Je me persuade donc qu’en notant avec soin les noms des rois qui assistaient à l’enseignement de Çâkya, et ceux des Brâhmanes qui lui résistèrent ou qui se firent ses disciples, en rappelant les lieux où il naquit et où il vécut, et en fixant avec une précision remarquable le théâtre de ses prédications, les rédacteurs des livres sacrés ont obéi à un instinct historique qu’on chercherait vainement dans les compositions des Brâhmanes, où les Dieux tiennent tant de place que l’homme et son histoire y disparaissent complètement. Enfin il y a un fait décisif et tout à l’avantage de la littérature buddhique, c’est que l’histoire de l’Inde ne commence à s’éclaircir qu’à l’époque de Çâkyamuni. À partir de ce sage, l’Inde centrale se couvre de monuments et d’inscriptions véritablement historiques ; on voit s’établir de précieux synchronismes entre ce pays et l’histoire des peuples occidentaux ; les livres buddhiques enfin s’enrichissent de détails et d’indications d’un caractère réellement positif, qui sont encore les plus intéressants de ceux que nous possédons sur l’état de l’Inde depuis le vie siècle environ avant notre ère. J’ajoute que, quoique fondée sur l’étude personnelle des livres buddhiques, l’appréciation que j’en fais ici ne m’est pas particulière : Benfey date de l’époque de Çâkya l’histoire de l’Inde ; et Lassen, dans ses recherches sur les antiquités de ce pays, prend également cette époque pour le point de départ assuré de tous les travaux relatifs à l’histoire de l’Inde dans les temps antérieurs et postérieurs au dernier Buddha[1].

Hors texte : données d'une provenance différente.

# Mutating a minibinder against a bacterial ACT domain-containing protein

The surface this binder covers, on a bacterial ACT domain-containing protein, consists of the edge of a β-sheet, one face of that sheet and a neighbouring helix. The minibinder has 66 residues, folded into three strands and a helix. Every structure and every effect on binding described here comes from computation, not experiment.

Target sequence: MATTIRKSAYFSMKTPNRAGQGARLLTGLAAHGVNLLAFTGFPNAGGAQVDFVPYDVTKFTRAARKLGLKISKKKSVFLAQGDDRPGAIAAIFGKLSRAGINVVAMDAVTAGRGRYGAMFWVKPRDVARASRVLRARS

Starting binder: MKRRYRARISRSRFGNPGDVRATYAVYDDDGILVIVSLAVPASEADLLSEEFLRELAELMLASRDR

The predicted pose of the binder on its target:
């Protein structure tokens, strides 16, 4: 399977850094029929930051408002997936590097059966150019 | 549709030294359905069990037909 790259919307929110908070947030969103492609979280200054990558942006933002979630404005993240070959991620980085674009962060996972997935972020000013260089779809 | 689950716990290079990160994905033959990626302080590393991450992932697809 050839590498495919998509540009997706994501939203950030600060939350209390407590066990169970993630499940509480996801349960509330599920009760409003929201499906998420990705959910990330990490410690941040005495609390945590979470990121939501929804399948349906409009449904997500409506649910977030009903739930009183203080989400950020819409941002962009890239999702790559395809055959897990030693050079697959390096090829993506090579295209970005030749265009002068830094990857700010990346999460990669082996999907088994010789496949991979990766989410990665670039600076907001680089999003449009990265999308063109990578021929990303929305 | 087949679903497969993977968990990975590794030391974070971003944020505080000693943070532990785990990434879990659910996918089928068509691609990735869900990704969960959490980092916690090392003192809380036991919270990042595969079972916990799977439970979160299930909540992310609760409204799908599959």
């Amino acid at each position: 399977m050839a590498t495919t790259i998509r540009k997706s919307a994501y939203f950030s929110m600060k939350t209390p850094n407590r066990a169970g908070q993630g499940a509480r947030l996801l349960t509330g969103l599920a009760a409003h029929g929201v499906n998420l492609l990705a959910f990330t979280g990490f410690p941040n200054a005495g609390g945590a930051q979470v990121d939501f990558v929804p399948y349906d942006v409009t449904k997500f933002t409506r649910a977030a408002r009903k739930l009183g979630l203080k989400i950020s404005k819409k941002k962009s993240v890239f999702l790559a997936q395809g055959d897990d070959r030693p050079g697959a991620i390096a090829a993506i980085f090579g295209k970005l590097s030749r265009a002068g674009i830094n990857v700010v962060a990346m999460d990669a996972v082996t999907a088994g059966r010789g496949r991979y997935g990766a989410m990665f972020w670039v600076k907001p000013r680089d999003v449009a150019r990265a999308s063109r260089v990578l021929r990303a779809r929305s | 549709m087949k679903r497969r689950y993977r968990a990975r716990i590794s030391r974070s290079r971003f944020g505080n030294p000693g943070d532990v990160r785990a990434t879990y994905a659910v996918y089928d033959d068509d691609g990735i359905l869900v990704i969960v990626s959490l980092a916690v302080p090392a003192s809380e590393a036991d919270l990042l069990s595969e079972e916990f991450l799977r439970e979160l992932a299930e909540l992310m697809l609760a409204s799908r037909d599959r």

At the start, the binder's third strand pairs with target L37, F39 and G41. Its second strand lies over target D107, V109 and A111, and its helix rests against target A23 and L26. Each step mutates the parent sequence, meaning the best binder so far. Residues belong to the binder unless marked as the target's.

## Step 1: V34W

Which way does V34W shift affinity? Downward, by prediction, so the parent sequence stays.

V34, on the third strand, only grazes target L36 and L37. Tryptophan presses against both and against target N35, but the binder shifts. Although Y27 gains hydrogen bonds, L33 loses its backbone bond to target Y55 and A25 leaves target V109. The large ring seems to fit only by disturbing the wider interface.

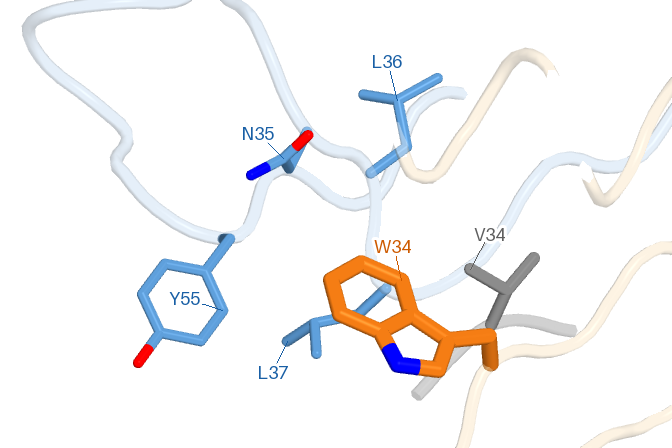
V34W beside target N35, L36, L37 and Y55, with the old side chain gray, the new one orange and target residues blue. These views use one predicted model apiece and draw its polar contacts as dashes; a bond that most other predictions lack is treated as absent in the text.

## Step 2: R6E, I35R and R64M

Les remarques précédentes n’ont pas seulement pour objet de placer les livres

  1. Benfey ; Götting. gelehrt. Anzeig. Mai 1841, p. 746 sqq., et surtout p. 748 et 749. Lassen, Indische Alterthumskunde, t. I, p. 471. On ne peut trop étudier les excellentes remarques de ce dernier auteur ; j’y reviendrai dans mon esquisse historique du Buddhisme indien.